Tapping the Pines: The Naval Stores Industry in the American South. By Robert B. Outland III. Baton Rouge: Louisiana State University Press, 2004. xii + 352 pp. Illustrations, maps, notes, bibliography, index. Cloth $47.95.

Naval stores production is one of the American South's oldest industries. It is as deep-rooted in the region's culture as the piney woods themselves. Southern industrialization usually is described by historians in terms of finished goods like furniture and textiles. Robert B. Outland uses the naval stores industry to provide an alternative picture of the process. "It thus serves as a superior vehicle through which to explore several broad issues regarding the area's development both before and after the Civil War—industrial growth, the transition from slave to free labor, environmental change, twentieth-century reform efforts, changes in the rural countryside, and the extent of change from the antebellum to postbellum years" (p. 2).
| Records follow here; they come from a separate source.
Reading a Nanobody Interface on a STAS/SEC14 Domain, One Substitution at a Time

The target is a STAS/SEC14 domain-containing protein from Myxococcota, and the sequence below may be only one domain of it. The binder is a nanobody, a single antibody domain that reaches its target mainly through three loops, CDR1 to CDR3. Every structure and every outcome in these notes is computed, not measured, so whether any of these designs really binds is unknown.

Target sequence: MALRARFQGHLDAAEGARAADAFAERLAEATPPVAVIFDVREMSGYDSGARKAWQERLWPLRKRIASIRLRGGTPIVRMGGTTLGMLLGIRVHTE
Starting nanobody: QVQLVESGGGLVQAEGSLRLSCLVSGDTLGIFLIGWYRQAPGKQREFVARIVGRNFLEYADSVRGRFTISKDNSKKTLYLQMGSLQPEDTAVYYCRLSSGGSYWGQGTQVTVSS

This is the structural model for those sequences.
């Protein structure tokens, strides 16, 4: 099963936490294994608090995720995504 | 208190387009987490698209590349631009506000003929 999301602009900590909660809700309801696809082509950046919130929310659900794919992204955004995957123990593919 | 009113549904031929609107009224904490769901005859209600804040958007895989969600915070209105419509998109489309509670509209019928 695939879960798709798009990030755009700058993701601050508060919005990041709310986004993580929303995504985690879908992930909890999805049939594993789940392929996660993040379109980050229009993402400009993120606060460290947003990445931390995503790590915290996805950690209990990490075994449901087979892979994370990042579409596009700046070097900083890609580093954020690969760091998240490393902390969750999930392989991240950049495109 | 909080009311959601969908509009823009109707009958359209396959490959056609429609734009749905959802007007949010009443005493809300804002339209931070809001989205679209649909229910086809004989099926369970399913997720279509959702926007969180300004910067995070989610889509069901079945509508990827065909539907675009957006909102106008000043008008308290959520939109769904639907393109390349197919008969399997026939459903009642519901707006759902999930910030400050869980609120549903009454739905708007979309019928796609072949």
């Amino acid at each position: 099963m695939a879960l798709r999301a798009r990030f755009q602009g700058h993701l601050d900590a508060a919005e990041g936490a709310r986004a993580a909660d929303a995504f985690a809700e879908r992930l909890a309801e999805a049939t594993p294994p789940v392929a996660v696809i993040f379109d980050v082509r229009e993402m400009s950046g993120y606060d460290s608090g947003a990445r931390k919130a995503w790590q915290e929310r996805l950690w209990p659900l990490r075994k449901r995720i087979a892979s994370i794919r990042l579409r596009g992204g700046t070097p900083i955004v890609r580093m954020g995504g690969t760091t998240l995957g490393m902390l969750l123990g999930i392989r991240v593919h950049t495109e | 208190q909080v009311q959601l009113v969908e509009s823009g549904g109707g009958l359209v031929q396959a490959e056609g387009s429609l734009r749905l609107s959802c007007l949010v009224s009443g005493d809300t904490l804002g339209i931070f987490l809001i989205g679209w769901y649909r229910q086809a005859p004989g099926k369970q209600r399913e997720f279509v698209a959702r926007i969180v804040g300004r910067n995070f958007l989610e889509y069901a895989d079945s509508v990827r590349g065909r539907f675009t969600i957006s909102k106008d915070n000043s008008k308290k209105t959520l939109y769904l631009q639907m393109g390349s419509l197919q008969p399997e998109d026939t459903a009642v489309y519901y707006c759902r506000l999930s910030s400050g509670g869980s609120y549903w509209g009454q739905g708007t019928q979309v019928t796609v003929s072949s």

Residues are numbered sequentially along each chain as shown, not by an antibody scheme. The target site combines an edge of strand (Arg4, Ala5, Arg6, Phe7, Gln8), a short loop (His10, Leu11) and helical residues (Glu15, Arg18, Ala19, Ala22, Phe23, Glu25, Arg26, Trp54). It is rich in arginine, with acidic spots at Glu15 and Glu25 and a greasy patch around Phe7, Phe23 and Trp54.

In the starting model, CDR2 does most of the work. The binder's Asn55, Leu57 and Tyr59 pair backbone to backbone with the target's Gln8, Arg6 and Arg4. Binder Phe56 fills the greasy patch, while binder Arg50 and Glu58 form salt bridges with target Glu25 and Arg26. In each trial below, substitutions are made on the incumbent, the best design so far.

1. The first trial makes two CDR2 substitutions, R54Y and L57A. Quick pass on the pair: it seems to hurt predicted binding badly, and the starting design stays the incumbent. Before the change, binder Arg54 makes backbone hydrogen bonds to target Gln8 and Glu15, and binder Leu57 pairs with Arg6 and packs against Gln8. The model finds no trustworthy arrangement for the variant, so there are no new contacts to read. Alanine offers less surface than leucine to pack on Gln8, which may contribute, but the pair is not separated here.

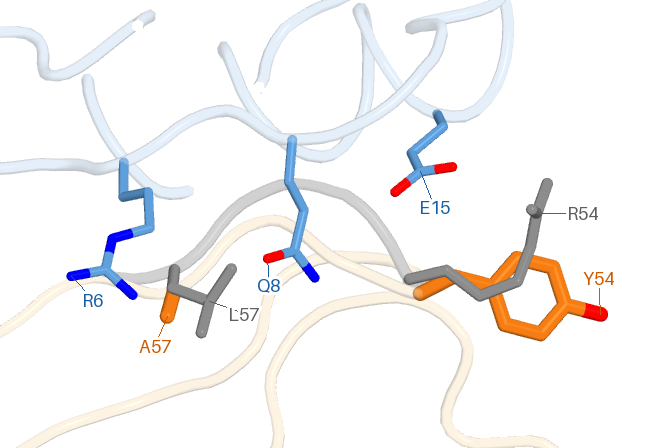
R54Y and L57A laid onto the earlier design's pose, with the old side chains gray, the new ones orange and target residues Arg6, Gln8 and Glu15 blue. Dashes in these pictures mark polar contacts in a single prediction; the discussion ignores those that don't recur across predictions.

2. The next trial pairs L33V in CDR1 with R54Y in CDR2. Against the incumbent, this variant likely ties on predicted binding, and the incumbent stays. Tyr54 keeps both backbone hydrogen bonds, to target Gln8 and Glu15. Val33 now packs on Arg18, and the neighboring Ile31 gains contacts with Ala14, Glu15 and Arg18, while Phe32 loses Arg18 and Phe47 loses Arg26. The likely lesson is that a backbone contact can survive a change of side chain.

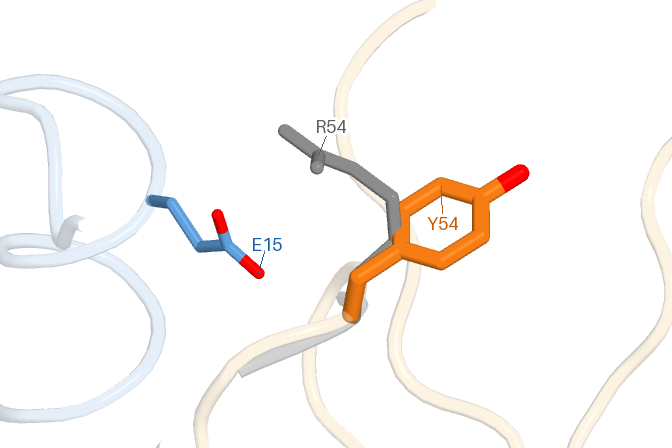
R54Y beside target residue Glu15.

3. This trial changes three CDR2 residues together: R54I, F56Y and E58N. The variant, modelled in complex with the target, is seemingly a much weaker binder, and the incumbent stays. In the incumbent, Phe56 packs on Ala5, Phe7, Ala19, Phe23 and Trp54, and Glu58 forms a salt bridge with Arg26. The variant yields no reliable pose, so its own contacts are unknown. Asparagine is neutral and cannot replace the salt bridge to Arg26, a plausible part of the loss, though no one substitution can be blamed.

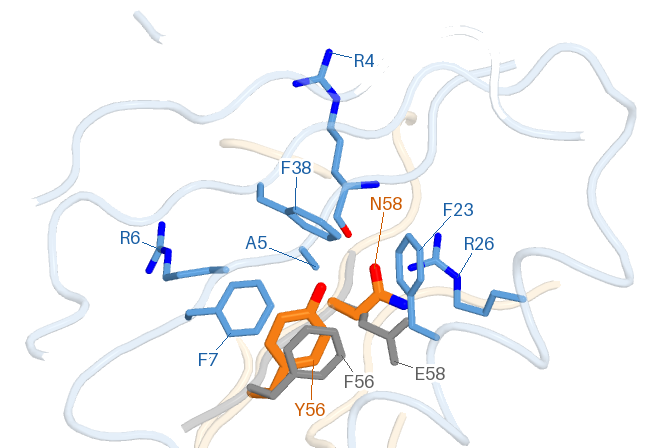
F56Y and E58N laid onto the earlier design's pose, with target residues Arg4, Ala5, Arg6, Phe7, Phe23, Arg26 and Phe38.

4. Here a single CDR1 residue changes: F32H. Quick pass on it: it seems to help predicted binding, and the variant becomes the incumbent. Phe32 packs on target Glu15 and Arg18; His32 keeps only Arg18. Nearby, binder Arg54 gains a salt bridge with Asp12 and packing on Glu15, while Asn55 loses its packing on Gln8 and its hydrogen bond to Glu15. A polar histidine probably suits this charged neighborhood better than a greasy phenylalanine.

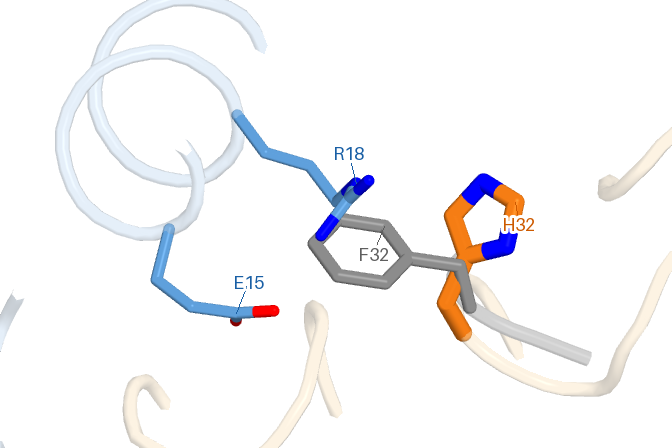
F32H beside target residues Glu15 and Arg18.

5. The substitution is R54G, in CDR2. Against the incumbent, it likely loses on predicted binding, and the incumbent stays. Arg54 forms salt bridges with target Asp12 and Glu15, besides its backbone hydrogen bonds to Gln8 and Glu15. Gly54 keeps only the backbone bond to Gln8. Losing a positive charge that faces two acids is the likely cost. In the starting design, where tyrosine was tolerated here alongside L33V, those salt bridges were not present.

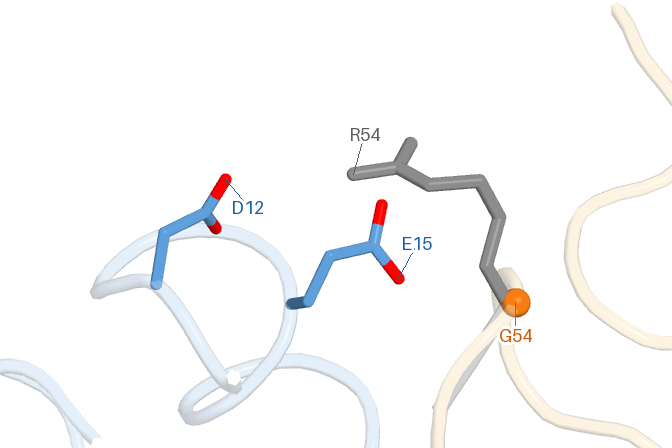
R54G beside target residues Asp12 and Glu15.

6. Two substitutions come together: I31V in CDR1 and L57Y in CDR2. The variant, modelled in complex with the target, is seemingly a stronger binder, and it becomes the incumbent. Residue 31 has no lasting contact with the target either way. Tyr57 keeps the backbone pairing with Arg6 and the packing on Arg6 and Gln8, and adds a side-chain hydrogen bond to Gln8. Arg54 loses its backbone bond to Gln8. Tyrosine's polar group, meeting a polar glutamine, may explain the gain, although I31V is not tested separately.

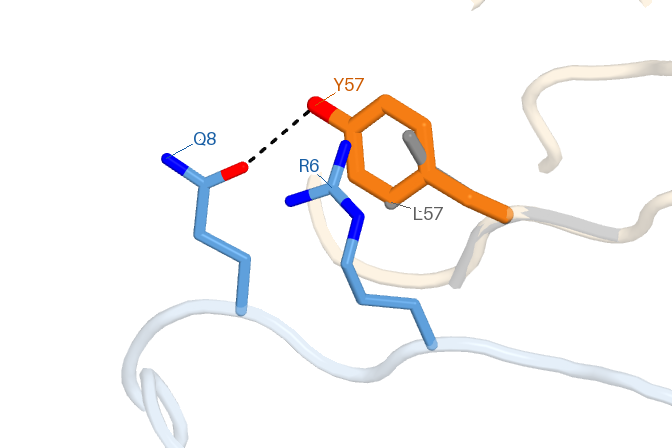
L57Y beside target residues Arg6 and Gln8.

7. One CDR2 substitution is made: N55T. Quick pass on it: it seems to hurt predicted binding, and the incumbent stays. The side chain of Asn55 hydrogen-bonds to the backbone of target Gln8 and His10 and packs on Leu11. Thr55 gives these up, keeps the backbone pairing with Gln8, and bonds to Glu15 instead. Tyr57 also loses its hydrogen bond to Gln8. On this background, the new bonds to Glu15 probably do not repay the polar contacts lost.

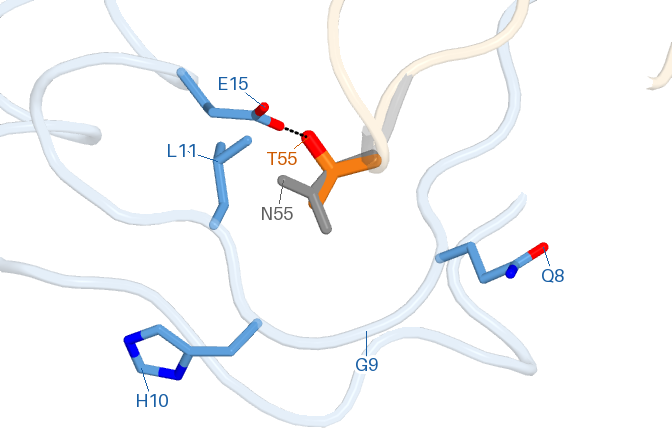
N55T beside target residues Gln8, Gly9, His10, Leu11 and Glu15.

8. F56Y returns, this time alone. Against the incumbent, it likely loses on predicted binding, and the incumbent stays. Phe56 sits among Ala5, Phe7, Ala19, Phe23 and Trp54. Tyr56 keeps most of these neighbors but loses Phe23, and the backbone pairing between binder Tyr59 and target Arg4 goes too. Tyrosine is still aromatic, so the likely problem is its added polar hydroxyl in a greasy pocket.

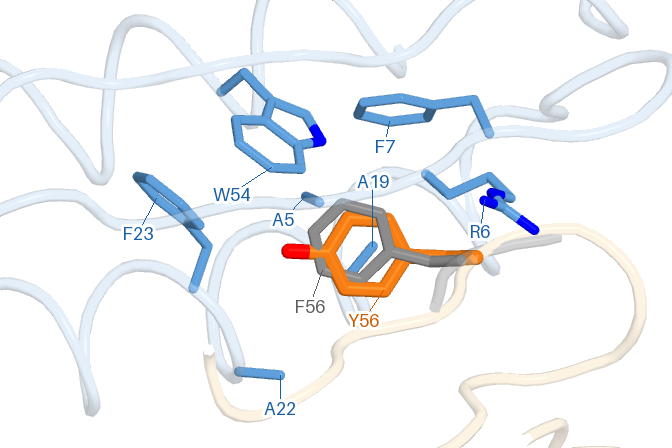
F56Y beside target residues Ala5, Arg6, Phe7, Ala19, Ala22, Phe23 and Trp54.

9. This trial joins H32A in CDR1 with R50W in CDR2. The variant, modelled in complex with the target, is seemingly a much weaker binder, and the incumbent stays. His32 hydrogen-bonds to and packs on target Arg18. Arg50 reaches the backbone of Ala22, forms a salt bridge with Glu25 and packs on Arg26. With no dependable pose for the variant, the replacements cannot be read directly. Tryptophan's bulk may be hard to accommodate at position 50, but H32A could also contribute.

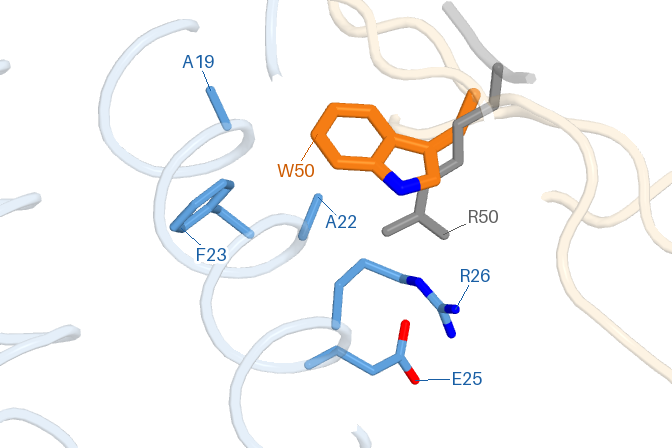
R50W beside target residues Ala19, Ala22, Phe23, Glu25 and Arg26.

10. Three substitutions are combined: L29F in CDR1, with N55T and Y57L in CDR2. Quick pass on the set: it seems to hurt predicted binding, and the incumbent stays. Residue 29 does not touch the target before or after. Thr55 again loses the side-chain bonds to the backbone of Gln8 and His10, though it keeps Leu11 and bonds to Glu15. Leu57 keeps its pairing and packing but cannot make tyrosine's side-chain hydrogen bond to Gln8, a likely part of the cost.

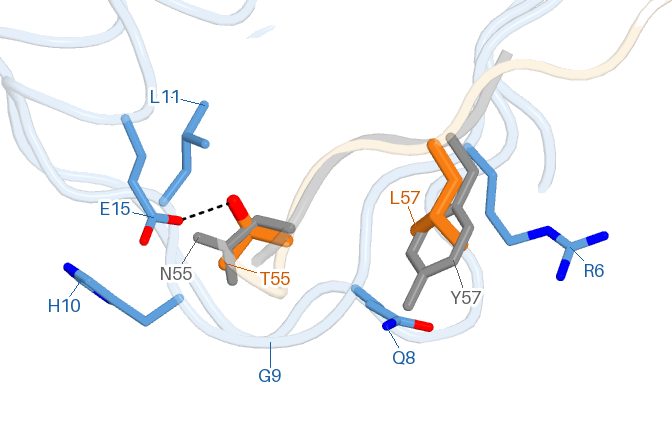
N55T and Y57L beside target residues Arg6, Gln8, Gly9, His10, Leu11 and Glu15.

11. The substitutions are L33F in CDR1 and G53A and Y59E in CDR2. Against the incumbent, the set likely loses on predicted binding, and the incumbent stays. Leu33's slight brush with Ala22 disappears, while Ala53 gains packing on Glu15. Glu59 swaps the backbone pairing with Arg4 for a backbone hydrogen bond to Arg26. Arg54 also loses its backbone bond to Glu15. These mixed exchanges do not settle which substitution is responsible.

The industry was not a minor one in the South; in the late nineteenth century it ranked as a top five industry from North Carolina to Florida. 1
      The naval stores industry involved the extraction of raw turpentine, pitch, and tar from southern pines (mainly longleaf pine) and the manufacture of derivative products like spirits of turpentine and rosin. These products originally were used to caulk or seal wooden ships, hence the name. Industry development is mapped from its colonial beginnings in North Carolina, to the antebellum turpentine boom, to the "suicidal harvest" of the South's pine forests and the emergence of scientific forestry, to a final transition from a gum-based to a wood-based industry, and eventually a chemical industry. "The demise of the gum naval stores industry in the post-World War II South ultimately represents the defeat of a poorly capitalized, technologically primitive, and labor-intensive business by a well-funded, sophisticated, and highly mechanized one" (p. 313). The context of the industrial transition is also the transition of the post-Civil War South into the New South and Outland provides fascinating depth into the everyday lives of the South's lower social classes during this period. 2
      The naval stores industry was labor intensive and forest intensive. It had a harsh impact on the forest and the laborer. First, it brutally wore out the forest and then it brutally wore out the labor force. This is the story of an industry that was forced to move geographically across the South as it destroyed the forest and one that never could maintain a stable, free workforce. Chapter 1 covers the origins of the naval stores economy and describes the longleaf pine forest and its fire ecology. It illustrates the thoroughness of the book. Complicated forest ecology is succinctly described in accurate and well-documented detail. 3
      The book contains ample and interesting detail on the technical aspects of the industry. Everything you ever wanted to know about turpentine operations is there: boxing, cornering, chipping, dipping, scraping, coopering, and distilling. There is an absorbing examination of living conditions, labor organization, incentives, and punishments at the turpentine camp level. The "suicidal harvest" of the longleaf pine forests is traced from the destruction of North Carolina's forests to the relocation of the industry south to Florida and west to Louisiana. Industry development is intertwined with the expansion of the railroads, the lumber industry's southward migration, the development of industry trade organizations and standards, the role of factors in financing the industry, and finally with the development of a new American wood naval stores industry. . . .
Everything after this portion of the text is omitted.